Europe’s first problem is what to do about the current losses in their banking system?  In the US they go away if home prices rise – which could be accomplished through inflation or manipulation.  In Europe, the banking imbalance is due to insufficient income among the borrowers.  Imposing austerity is like trying to get blood from a stone.  Any money the North gets back on debt is only going to cut into future expenditures from these nations on current goods and services.  Ultimately the debt is a Northern problem either through forgiveness or unemployment.  Heavy investment in the cheaper labor and land found outside Northern Europe would increase the peripheries ability to repay while still maintaining consumption.  Or they could allow mass migration so southern debtors could earn higher wages in the North.  Unfortunately, a lack of labor and capital mobility was a major part of how Europe got to this problem.  Even if the debtors were kicked out of the Euro zone and their new weaker currencies plunged making debts more burdensome, it is unclear that cheaper land and labor would attract northern business investment.  There are too many other opportunities in Eastern Europe and Asia.  So far the North has continued lending to the debtors, but that is just kicking the can down the road, as they can’t sustain current import consumption and repay, so the North is still effectively overproducing and sending goods and services for free!

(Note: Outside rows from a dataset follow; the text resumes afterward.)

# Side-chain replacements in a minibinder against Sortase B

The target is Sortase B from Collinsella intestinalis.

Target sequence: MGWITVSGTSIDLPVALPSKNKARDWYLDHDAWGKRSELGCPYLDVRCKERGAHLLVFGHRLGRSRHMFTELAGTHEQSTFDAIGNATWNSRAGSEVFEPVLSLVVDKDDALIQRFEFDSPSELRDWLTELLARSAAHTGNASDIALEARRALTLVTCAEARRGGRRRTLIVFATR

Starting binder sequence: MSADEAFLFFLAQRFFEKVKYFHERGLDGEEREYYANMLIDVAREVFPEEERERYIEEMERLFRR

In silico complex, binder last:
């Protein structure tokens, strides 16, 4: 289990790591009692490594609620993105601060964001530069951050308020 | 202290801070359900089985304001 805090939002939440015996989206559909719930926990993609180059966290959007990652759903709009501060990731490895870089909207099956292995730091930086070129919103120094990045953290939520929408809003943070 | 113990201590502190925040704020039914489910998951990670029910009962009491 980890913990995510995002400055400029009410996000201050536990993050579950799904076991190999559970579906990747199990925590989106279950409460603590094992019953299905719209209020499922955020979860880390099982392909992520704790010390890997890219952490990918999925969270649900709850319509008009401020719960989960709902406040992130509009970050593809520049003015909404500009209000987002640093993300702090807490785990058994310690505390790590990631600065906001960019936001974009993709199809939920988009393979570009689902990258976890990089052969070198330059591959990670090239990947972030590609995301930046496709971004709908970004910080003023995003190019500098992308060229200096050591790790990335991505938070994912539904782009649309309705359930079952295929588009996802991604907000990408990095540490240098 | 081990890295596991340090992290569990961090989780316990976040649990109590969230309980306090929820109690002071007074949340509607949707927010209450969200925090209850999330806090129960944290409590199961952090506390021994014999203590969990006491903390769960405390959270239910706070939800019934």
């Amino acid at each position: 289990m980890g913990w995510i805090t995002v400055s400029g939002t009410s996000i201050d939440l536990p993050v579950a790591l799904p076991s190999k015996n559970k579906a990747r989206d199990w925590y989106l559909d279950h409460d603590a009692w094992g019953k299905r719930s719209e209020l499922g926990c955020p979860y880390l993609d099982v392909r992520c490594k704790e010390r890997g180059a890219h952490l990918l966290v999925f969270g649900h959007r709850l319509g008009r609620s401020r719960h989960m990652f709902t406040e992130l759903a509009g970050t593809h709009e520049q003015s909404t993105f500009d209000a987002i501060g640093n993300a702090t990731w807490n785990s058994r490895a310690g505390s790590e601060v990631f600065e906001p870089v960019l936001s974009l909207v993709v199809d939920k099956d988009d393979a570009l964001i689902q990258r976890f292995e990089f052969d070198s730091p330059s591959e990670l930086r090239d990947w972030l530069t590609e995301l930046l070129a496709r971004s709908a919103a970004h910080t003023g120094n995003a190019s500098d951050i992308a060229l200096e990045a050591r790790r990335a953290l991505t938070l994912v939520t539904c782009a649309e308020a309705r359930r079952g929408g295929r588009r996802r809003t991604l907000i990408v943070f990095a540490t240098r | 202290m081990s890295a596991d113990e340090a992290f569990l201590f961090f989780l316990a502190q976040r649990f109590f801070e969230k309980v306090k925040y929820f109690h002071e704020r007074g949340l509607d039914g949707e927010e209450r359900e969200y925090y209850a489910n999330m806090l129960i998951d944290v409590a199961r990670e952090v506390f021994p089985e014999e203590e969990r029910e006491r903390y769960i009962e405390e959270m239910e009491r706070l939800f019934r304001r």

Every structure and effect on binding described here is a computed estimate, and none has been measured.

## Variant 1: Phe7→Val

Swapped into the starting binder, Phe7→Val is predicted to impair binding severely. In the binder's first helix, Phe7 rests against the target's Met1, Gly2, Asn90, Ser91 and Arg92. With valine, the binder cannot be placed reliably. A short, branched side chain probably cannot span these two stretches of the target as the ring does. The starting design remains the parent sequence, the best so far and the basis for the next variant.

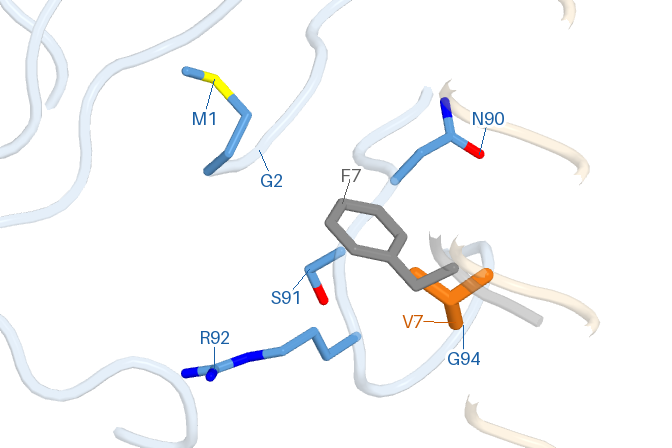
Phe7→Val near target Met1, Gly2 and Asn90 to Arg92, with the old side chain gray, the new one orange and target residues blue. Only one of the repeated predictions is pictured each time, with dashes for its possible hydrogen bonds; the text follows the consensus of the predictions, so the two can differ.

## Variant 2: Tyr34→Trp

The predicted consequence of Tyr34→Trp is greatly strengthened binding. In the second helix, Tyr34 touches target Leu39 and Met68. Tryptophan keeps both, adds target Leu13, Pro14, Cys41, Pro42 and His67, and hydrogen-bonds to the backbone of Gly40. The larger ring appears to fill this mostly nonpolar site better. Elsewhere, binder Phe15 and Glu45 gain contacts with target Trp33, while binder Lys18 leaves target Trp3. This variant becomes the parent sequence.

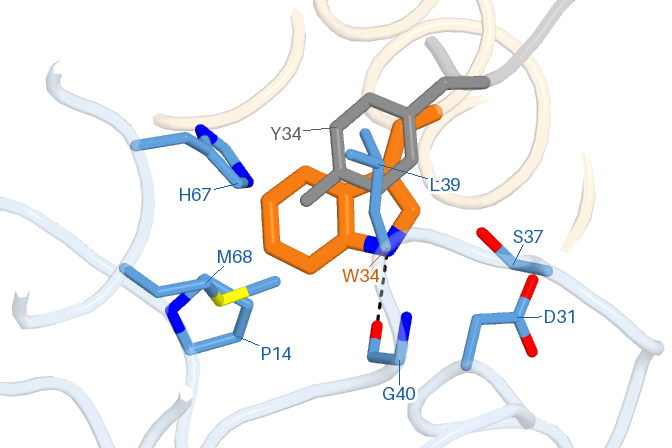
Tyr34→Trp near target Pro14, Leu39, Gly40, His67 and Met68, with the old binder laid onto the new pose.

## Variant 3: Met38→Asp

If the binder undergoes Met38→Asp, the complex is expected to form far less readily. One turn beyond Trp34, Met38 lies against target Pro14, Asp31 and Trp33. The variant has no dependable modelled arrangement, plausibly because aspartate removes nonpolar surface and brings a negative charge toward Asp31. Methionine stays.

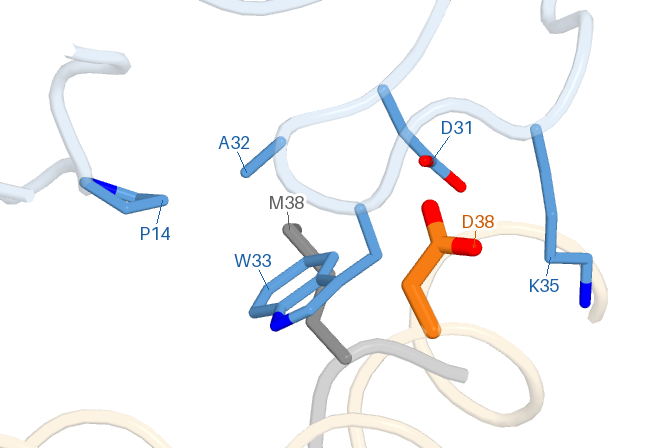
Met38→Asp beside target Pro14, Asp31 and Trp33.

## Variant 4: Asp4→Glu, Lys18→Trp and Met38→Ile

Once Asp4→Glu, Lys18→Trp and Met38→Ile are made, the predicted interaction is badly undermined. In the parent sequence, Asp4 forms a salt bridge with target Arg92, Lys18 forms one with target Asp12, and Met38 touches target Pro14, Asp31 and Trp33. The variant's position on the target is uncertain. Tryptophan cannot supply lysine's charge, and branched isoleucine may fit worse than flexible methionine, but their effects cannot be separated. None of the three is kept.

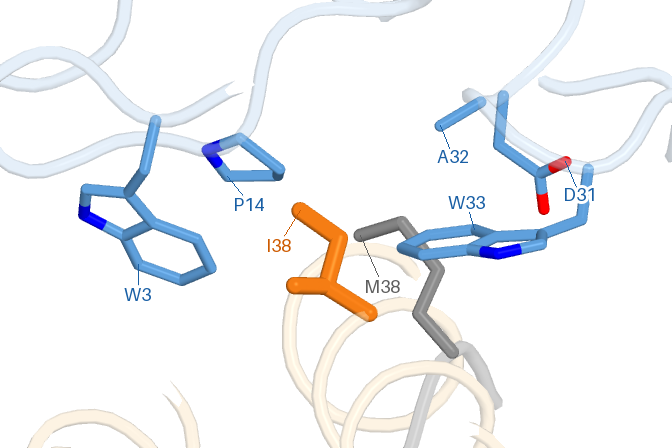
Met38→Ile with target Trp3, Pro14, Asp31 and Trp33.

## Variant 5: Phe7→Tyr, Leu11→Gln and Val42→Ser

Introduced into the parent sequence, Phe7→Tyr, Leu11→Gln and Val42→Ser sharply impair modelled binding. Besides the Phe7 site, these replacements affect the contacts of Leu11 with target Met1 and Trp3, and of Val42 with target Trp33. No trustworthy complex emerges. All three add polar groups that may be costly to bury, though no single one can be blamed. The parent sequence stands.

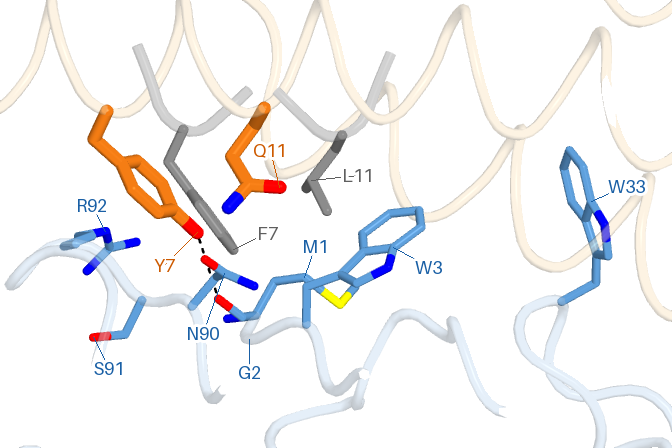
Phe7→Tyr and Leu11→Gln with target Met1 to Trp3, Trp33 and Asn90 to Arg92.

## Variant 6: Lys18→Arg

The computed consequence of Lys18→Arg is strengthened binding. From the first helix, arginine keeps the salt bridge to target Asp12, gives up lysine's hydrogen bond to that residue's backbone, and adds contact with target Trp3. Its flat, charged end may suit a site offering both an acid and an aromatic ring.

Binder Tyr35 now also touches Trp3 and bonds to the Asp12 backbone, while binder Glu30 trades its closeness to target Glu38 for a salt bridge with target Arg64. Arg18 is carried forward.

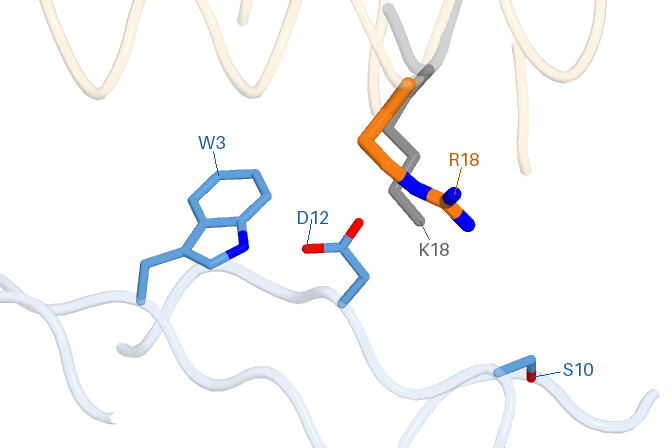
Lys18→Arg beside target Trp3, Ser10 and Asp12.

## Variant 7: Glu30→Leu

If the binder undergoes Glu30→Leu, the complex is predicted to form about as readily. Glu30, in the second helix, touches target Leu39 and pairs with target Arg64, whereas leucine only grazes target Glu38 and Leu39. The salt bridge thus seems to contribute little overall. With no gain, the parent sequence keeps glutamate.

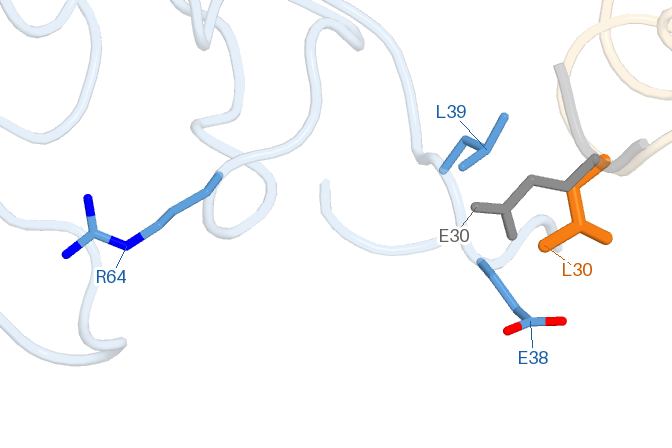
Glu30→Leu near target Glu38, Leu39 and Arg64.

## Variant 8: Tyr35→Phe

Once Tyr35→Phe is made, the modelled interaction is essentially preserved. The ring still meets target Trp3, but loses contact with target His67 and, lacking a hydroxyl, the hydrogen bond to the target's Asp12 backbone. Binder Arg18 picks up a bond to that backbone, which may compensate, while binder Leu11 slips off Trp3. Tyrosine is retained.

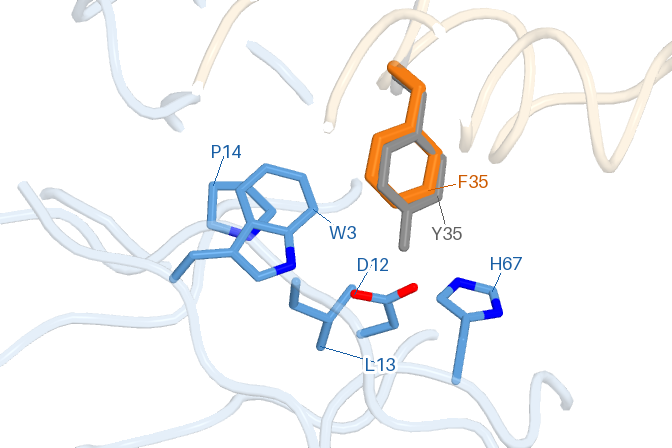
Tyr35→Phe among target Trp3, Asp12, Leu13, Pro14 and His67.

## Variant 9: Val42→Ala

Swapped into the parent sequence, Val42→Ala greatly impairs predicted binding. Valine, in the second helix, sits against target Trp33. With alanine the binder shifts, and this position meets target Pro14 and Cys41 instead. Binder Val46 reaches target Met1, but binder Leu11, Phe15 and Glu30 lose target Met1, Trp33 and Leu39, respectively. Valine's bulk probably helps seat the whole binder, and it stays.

In any case, Northern Europe must either find new customers, or cut back on production, or consume more themselves.  Bottom line, Europe has an export driven production system that needs a deficit customer in a world where no one wants to be in deficit — and if they are, you don’t want to lend to them.  During this recovery, Europe has benefitted competitively from Japan being killed by the strong yen and now by the earthquake.  However, as Japan comes back as a competing export producer, Europe has big problems (not the US as we don’t compete head on with either Germany or Japan).  If China does not shift from being an export producer to a deficit consumer, Europe has big problems.  Rising Asian and Latin American incomes (and currency values) may provide a new customer base – but this process will also drive up commodity prices and Northern Europe is not a resource exporter (like the US.)  Like Japan, Northern Europe’s aging population will soon want to start cashing in the assets they have accumulated, and this may lead to the realization already reached in the US that the cupboard is bare.  Bottom line, it seems to me that the European problems are far more structural in nature and will take much longer to resolve than the US housing crisis.  We will see.  I’ll let you know if I change my mind after my trip to Helsinki.